AIM OF THE TASK =
Please report how many lines in the records below contain the word "MafI", and give nothing else.

Excerpts from a dataset =

——

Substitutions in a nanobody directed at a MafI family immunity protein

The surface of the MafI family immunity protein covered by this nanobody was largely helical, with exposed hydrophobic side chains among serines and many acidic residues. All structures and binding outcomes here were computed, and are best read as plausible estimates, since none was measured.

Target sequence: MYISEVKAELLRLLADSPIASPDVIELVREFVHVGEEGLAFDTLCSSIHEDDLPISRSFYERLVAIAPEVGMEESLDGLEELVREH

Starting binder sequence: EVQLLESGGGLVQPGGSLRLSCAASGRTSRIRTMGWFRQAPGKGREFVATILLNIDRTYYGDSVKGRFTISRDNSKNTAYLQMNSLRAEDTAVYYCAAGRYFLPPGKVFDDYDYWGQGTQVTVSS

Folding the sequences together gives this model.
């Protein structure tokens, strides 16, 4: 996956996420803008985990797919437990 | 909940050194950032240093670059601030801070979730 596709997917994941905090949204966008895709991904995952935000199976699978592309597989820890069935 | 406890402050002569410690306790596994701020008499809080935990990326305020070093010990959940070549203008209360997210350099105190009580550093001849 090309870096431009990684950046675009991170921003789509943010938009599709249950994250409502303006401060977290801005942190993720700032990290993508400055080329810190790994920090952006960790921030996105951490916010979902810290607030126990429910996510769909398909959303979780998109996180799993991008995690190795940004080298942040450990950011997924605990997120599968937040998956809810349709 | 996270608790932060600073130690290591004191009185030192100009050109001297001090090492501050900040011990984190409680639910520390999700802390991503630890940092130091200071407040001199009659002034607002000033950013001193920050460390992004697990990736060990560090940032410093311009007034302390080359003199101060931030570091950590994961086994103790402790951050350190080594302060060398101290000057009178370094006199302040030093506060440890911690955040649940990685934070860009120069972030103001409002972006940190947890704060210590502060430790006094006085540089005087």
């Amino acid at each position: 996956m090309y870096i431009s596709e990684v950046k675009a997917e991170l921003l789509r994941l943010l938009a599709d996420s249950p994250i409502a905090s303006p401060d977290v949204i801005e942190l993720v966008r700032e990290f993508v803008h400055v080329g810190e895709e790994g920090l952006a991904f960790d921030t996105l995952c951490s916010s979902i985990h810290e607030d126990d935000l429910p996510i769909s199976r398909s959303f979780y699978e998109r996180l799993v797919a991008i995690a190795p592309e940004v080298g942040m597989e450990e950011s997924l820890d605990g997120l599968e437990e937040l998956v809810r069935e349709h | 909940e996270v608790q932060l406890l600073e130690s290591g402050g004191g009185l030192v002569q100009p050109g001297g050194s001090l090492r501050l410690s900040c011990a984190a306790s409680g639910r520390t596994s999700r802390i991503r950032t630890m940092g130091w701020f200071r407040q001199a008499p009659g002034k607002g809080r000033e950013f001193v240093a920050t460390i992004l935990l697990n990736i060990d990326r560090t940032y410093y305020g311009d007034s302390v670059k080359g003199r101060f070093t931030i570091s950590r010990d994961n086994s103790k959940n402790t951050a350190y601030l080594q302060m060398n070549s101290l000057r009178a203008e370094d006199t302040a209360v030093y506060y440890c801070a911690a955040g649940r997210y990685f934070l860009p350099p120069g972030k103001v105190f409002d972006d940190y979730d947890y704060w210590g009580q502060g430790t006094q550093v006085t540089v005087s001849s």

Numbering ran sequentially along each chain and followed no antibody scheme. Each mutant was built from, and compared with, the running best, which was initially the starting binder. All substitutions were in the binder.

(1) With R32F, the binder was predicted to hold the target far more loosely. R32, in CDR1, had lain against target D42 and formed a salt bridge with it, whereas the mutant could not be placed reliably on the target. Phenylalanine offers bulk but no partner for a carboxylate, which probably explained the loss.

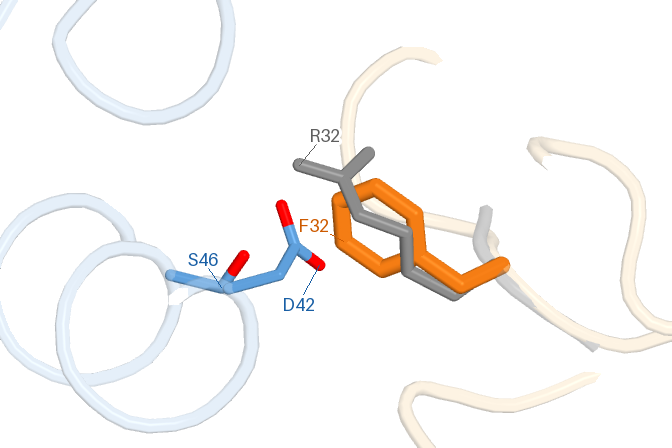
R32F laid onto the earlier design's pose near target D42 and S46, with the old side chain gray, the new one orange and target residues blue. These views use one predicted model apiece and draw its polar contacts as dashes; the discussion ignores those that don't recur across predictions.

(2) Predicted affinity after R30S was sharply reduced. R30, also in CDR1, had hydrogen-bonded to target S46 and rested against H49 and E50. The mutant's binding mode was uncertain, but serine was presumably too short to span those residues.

——

REPLY TO THE TASK =
2